ServiceNow is a software business based in the United States, we have held it since launch in May 2019 and sold the last of our holding at the end of July. We still like the business and are confident in its ability to continue growing but after a period of exceptional performance it’s P/E increased to just over 100X 2020 EPS and we believe other businesses in the portfolio offered a better investment opportunity. Since launch the stock returned 62.5% and contributed 1.15% to fund performance.
You can see every holding in the portfolio and find out why it was chosen, on the portfolio breakdown page.
After a period of very strong performance from some of our Technology and Healthcare stocks we trimmed our holdings and used this opportunity to increase our position sizes in companies that we believe have a better risk reward opportunity such as GoDaddy, Visa and Zebra Technologies, with all three now top 5 positions in the fund.
In addition, we added to Elekta and Booking, businesses which have been impacted by coronavirus, but we believe still have excellent long-term growth opportunities.
Some of our technology sells were driven by increased concern around regulation, particularly anti-trust. Anti-trust regulation is designed to promote competition and benefit consumers. With the global economy increasingly dominated by a handful of major technology companies we think there is greater potential for regulation that will be used to limit or potentially reverse their influence. It is also one of the few areas where both political parties in the US agree something should be done.

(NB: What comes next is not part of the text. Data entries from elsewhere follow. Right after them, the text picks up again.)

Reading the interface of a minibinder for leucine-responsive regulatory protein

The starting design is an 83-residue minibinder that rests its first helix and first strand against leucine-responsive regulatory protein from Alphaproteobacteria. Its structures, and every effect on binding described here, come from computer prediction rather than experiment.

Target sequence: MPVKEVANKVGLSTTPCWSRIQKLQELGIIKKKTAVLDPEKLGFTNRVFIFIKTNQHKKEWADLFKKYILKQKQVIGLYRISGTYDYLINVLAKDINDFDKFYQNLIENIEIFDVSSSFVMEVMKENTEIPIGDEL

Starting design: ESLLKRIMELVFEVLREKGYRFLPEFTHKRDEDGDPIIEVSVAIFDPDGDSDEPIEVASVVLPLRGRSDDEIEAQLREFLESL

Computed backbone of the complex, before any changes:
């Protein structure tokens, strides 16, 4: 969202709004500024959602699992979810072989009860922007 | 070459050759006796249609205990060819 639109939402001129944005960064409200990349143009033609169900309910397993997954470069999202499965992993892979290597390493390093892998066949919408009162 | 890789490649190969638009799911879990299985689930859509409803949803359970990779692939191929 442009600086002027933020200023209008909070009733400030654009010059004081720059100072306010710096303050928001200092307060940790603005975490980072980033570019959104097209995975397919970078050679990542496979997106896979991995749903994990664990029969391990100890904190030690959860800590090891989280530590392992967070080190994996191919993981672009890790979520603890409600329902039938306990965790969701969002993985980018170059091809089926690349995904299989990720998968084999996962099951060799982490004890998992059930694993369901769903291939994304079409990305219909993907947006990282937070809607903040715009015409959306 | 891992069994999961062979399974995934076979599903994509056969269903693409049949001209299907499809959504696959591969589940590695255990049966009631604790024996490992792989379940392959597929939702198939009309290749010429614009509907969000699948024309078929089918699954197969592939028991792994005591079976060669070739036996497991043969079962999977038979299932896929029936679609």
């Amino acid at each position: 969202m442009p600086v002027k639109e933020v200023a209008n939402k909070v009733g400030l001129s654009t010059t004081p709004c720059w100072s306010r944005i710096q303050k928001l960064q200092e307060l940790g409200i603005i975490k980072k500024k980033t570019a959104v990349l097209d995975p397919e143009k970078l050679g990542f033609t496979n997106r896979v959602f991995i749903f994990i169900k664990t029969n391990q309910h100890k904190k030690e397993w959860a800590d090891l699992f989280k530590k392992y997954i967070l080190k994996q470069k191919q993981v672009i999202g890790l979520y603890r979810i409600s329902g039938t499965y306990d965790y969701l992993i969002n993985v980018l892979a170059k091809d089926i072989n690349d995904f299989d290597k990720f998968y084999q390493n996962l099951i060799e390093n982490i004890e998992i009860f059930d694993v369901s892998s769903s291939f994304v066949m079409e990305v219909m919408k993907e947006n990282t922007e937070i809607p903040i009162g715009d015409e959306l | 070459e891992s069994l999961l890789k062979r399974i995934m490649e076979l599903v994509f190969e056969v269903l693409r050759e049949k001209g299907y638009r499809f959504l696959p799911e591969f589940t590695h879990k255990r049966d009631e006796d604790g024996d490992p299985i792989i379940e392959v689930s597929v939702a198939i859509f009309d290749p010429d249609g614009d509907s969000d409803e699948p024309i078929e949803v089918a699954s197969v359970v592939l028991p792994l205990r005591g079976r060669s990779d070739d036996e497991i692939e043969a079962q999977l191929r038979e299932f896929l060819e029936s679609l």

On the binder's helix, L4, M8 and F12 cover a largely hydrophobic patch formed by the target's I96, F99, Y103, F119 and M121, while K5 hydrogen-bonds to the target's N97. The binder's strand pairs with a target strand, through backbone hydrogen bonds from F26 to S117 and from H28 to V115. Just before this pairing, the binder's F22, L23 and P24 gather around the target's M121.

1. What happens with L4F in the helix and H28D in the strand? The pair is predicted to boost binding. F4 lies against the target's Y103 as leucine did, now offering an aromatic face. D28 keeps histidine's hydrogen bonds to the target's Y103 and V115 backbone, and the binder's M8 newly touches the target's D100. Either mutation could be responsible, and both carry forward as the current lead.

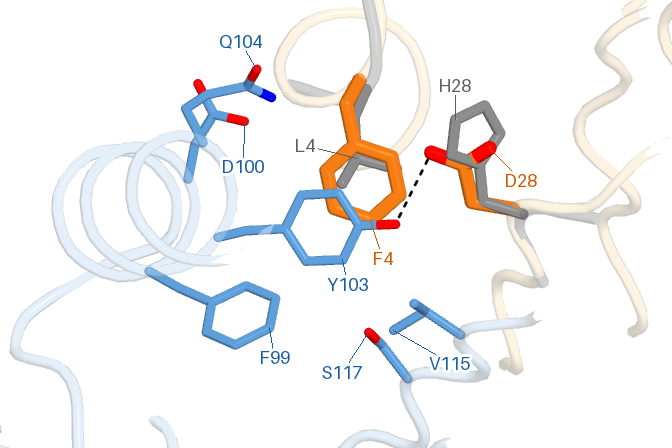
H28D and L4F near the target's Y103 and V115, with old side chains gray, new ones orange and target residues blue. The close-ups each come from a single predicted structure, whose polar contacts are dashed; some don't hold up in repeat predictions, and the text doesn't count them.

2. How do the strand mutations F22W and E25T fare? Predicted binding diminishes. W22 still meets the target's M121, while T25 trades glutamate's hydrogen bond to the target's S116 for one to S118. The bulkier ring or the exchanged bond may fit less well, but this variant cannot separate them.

Multiple technology leaders have been summoned to the United States Senate to give evidence and with the more recent headlines surrounding the fallout between Apple and Epic Games this issue has received greater awareness. We see little immediate risks to any of these businesses but with Amazon for example returning around 70% this year it seemed prudent to reduce our position and add to areas with similar levels of growth but potentially less risk.